▶ [INPUT MATERIAL]
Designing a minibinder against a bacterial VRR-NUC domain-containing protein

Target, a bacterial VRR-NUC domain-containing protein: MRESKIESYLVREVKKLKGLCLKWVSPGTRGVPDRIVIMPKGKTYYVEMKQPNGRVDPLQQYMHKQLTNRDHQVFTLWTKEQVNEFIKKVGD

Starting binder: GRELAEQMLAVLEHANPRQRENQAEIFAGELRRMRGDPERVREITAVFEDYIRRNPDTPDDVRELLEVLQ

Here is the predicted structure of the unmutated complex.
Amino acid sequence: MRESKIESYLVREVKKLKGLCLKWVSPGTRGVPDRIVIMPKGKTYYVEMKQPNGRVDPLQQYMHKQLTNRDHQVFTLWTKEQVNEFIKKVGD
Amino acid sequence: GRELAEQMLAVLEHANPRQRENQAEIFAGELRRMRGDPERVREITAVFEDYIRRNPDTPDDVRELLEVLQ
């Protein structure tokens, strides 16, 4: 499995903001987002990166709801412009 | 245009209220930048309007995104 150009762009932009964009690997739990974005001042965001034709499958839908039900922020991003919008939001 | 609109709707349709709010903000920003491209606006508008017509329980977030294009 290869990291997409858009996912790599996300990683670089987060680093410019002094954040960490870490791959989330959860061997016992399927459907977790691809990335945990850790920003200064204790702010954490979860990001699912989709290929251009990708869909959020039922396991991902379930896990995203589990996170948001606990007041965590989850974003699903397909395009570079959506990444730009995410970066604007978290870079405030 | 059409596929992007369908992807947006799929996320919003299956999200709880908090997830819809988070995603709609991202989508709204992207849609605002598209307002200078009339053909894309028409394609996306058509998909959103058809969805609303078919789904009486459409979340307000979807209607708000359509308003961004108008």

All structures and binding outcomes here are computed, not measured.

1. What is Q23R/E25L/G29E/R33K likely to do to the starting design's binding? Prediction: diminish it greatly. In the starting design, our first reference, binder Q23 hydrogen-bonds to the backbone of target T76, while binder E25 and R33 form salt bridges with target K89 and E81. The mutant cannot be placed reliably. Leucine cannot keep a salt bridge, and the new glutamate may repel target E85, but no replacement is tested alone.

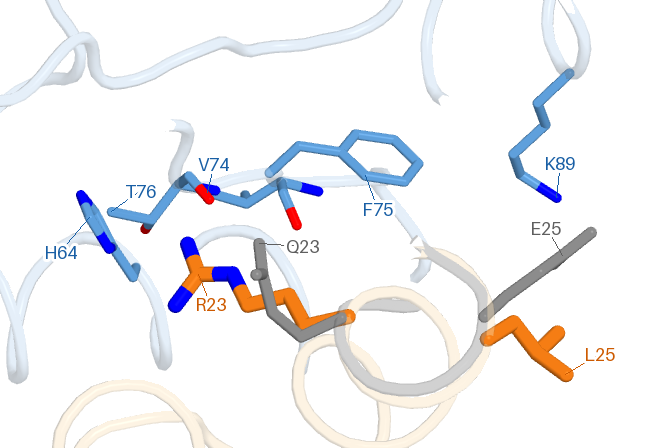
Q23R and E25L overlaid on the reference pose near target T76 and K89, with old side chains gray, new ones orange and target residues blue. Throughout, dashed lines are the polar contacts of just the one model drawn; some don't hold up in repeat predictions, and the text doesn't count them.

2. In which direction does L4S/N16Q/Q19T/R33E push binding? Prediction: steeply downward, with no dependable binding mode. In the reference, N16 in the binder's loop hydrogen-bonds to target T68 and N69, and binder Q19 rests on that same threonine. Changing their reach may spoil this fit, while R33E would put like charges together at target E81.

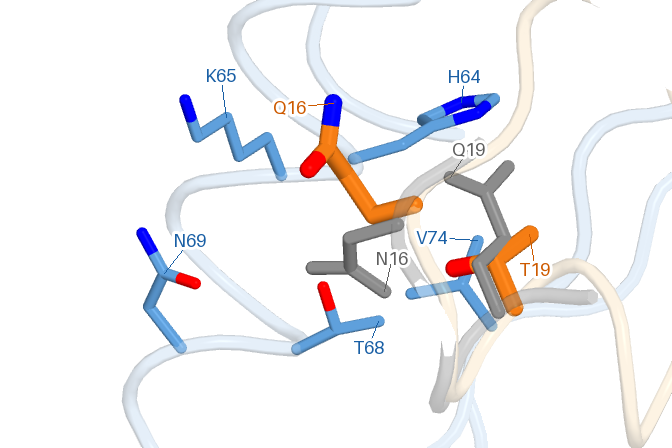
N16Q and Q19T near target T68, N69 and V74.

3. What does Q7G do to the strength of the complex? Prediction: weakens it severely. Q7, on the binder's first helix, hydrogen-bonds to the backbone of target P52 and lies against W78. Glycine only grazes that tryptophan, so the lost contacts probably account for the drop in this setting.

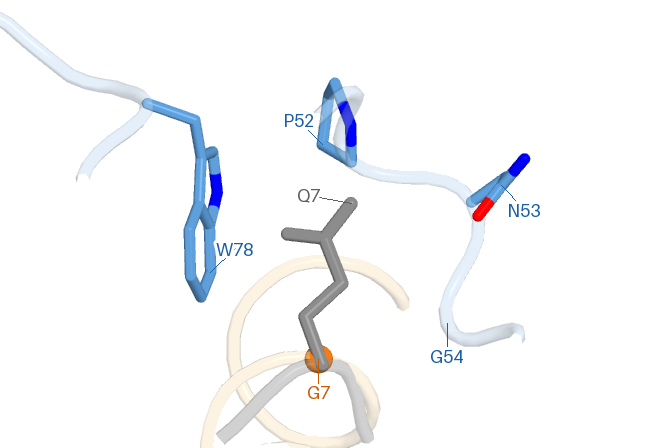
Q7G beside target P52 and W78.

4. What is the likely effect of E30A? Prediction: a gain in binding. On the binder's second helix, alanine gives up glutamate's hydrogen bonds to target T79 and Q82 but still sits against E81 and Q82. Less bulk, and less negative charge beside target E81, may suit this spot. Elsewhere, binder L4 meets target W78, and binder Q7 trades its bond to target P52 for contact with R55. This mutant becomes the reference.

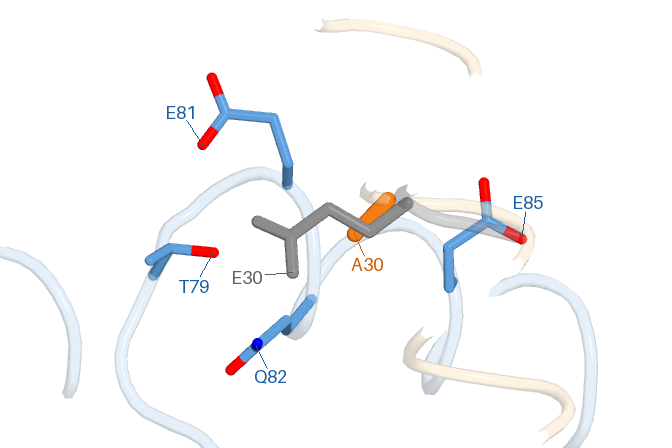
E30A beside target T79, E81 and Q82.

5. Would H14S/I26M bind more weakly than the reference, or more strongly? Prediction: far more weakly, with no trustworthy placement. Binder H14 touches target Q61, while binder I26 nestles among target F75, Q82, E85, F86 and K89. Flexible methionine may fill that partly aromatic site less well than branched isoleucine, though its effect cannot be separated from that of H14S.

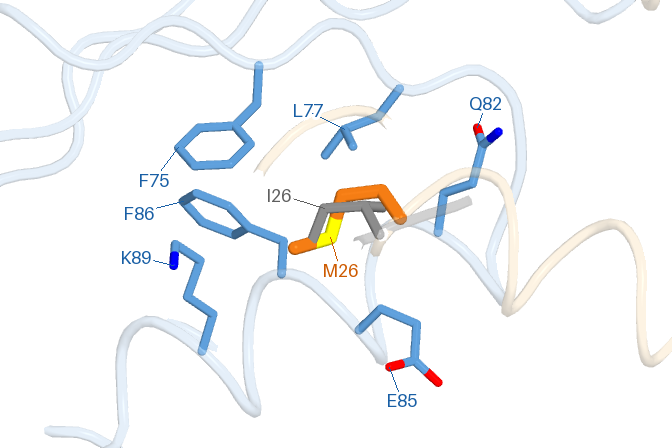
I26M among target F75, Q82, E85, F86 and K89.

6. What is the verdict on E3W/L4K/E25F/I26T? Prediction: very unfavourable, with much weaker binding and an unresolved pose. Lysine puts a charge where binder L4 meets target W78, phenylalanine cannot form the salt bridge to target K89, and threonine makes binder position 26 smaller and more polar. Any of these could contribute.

▶ [WORK REQUIRED]
Collect the lines of the data that carry the word "cannot".

▶ [RESULT]
1. What is Q23R/E25L/G29E/R33K likely to do to the starting design's binding? Prediction: diminish it greatly. In the starting design, our first reference, binder Q23 hydrogen-bonds to the backbone of target T76, while binder E25 and R33 form salt bridges with target K89 and E81. The mutant cannot be placed reliably. Leucine cannot keep a salt bridge, and the new glutamate may repel target E85, but no replacement is tested alone.
5. Would H14S/I26M bind more weakly than the reference, or more strongly? Prediction: far more weakly, with no trustworthy placement. Binder H14 touches target Q61, while binder I26 nestles among target F75, Q82, E85, F86 and K89. Flexible methionine may fill that partly aromatic site less well than branched isoleucine, though its effect cannot be separated from that of H14S.
6. What is the verdict on E3W/L4K/E25F/I26T? Prediction: very unfavourable, with much weaker binding and an unresolved pose. Lysine puts a charge where binder L4 meets target W78, phenylalanine cannot form the salt bridge to target K89, and threonine makes binder position 26 smaller and more polar. Any of these could contribute.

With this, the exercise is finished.